AFX通信によると、ECB(欧州中央銀行)は8日、マドリッドで定例理事会を開き、今後の金利政策を決めるが、これに先立ち、ドイツ政府経済諮問委員会(5賢人会)のメンバーであるペーター・ボーフィンガー ・ ヴュルツブルグ大学教授は7日、ユーロ高の現状では、ECBは当面、利上げに踏み切るべきではないとの見解を明らかにした。

  同教授は、AFX通信系列のdpa-AFX通信とのインタビューに応じたもので、利上げにより、ユーロ高がさらに進み、ユーロ圏最大のドイツの輸出に打撃を与える恐れがあるというのが、同教授の利上げ反対の理由。同教授は、ドイツは製品とサービスの半分以上をユーロ圏の域外に輸出しており、これ以上のユーロ高はドイツ製品の輸出競争力に打撃を与え、輸出主導の回復に水を差すと警告した。
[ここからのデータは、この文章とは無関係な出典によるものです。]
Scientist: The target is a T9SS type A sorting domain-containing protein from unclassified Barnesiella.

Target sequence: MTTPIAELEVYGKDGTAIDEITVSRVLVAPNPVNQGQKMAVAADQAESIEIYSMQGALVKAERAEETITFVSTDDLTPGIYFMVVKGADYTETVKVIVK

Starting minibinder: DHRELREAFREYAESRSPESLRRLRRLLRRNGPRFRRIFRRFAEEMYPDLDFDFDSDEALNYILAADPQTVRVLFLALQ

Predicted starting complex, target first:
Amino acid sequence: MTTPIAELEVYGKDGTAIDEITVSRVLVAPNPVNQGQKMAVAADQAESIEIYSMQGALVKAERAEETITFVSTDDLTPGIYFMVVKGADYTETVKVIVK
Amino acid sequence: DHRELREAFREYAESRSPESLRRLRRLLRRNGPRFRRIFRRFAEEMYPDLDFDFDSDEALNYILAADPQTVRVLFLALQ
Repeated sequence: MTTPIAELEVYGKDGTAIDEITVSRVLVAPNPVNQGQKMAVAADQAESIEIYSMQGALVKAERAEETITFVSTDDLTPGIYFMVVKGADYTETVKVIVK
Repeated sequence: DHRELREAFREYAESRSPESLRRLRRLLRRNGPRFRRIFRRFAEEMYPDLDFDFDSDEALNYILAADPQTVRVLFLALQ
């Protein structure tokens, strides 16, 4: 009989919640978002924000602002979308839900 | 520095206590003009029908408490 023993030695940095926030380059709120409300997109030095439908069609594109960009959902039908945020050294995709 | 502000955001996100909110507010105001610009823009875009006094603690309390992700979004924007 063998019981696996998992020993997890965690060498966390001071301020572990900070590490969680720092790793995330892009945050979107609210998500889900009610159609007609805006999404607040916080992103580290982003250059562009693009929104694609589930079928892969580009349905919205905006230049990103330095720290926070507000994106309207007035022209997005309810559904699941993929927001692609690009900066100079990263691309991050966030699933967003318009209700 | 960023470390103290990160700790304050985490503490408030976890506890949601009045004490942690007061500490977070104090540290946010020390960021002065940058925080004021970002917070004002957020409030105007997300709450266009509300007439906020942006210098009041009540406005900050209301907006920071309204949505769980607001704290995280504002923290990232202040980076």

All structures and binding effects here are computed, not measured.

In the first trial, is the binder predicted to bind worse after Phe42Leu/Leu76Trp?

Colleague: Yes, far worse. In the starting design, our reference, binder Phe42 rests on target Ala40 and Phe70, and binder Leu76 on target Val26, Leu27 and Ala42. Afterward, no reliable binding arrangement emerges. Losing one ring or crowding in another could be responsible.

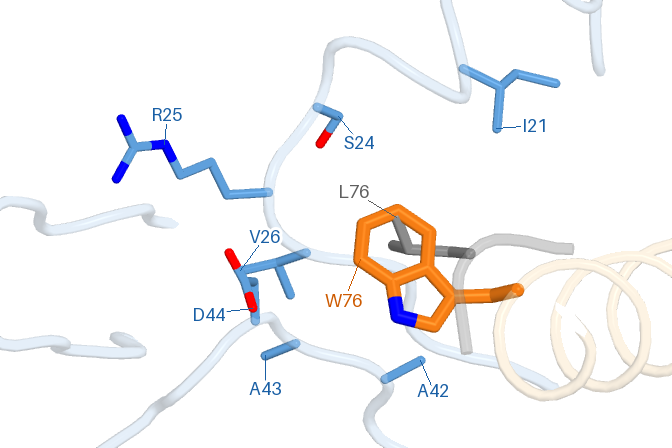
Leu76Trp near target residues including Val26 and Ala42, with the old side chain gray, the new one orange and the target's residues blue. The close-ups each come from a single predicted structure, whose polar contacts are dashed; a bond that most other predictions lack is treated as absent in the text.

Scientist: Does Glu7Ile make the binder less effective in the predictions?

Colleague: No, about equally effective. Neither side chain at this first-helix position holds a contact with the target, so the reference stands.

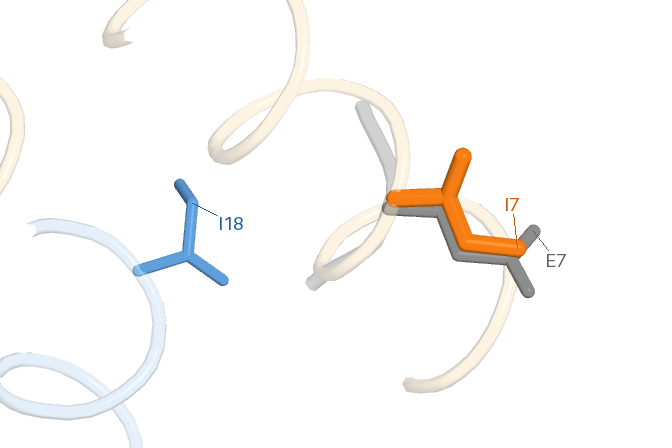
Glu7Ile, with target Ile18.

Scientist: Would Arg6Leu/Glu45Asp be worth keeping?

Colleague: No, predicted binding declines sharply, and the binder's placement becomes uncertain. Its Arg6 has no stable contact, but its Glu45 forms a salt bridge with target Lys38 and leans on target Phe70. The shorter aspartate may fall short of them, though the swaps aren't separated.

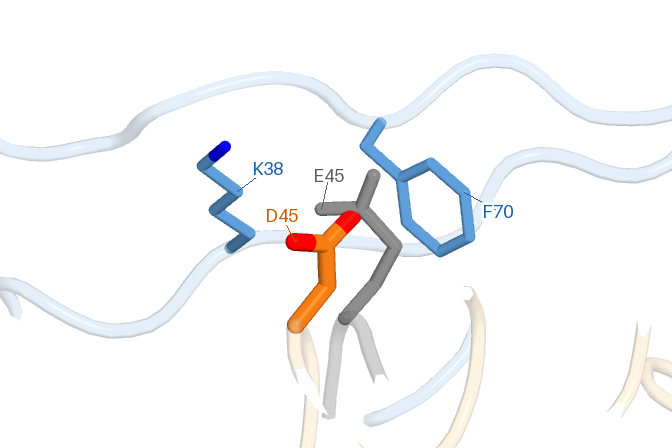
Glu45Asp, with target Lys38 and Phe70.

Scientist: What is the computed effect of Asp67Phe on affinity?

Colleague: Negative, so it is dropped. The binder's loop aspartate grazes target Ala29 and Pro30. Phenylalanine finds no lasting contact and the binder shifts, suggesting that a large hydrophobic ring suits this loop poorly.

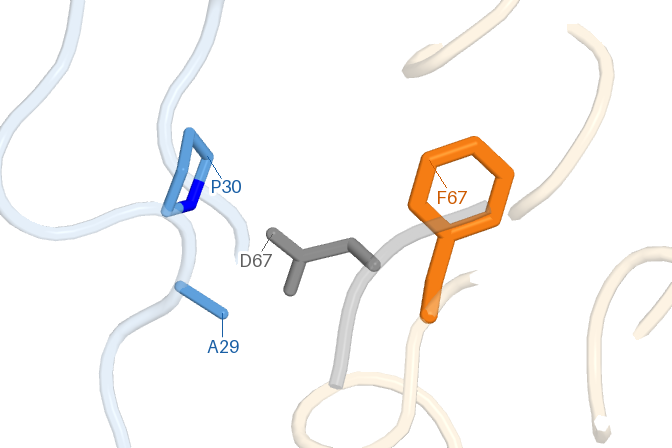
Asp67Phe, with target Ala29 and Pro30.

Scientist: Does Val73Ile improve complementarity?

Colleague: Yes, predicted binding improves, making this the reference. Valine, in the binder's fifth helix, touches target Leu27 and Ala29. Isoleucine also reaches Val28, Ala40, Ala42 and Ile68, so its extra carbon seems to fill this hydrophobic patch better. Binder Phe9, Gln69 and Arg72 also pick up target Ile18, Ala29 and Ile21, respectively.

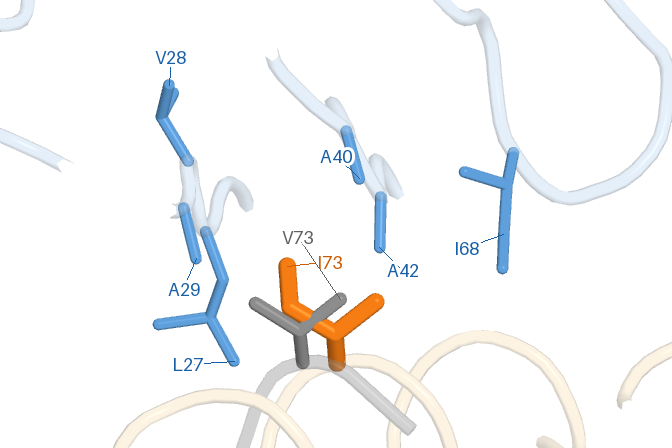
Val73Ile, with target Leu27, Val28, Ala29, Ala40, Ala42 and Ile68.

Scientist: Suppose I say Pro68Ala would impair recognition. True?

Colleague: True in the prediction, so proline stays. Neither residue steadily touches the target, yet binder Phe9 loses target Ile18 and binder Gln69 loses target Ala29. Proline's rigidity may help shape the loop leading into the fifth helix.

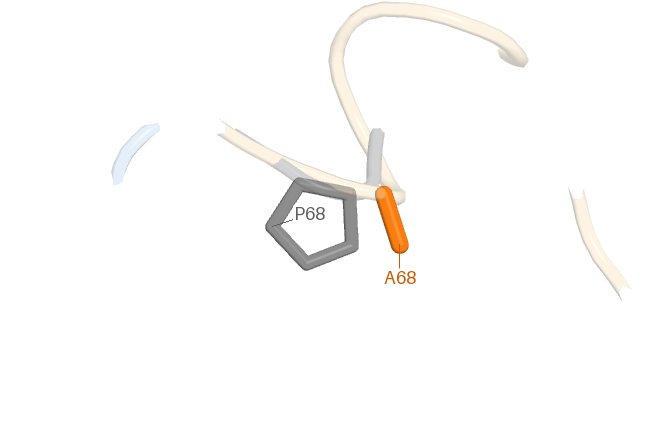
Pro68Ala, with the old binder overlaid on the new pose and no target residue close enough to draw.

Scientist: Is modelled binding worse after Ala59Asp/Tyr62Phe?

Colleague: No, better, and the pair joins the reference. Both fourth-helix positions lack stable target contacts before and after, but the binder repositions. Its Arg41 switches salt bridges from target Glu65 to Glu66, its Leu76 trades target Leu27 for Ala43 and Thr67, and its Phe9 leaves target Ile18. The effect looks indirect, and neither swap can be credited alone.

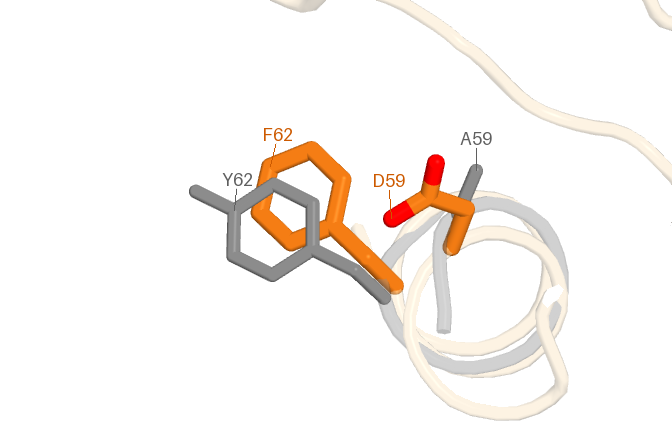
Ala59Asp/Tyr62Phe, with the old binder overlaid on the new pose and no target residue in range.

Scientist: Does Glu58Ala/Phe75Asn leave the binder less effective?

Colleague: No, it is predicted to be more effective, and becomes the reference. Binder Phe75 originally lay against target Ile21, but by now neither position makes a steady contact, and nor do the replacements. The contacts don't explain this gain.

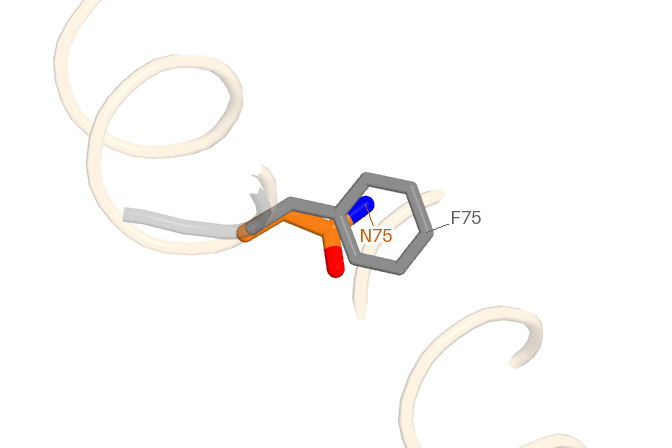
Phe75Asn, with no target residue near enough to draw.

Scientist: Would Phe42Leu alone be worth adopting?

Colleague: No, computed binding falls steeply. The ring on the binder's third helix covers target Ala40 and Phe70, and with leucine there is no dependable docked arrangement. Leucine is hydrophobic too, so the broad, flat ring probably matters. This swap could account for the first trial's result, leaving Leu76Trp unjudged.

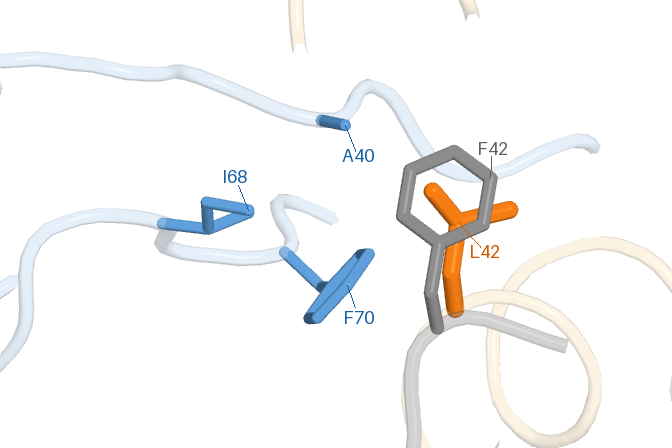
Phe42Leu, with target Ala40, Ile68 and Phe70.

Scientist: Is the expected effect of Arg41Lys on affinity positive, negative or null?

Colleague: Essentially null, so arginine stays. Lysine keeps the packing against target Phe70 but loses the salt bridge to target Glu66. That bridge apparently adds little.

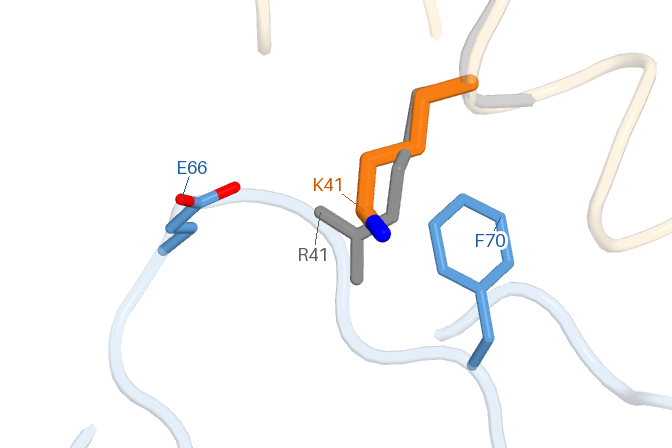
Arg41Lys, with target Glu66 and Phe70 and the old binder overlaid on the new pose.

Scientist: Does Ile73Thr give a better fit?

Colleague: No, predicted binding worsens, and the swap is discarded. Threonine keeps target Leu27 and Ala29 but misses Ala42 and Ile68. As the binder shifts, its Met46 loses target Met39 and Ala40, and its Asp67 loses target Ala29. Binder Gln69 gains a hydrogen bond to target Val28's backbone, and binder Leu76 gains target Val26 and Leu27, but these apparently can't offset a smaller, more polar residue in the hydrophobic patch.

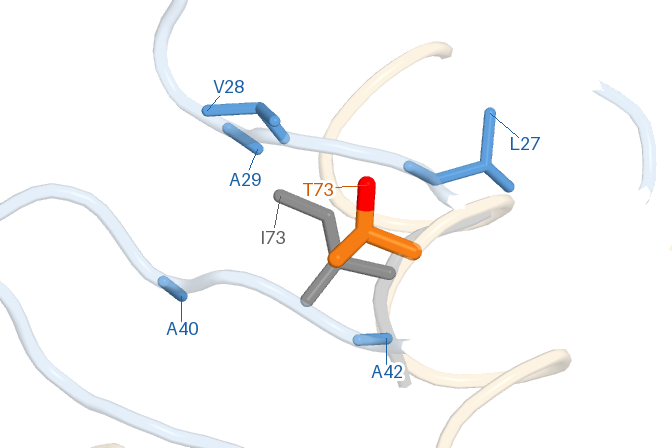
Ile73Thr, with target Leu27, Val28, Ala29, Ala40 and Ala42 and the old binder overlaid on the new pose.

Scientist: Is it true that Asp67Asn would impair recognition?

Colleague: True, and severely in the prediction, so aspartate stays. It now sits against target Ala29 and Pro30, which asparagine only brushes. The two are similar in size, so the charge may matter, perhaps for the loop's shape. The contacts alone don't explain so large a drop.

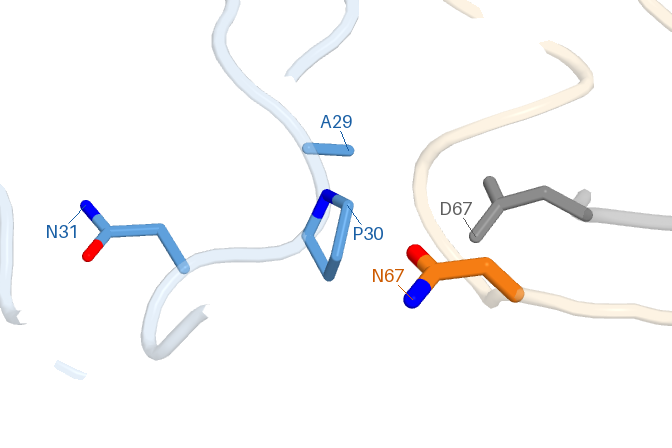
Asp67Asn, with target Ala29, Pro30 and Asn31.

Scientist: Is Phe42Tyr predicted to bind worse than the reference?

  原油価格の高騰により、ユーロ圏の物価が上昇しているが、同教授は、それは利上げを正当化することにはならないと強調。原油価格高騰によるインフレ懸念が「第2段階」に入る恐れが出てきたときに初めて、ECBは利上げに動くべきだ、と主張した。同教授によると、まだ、「第2段階」の影響は出てきていないという。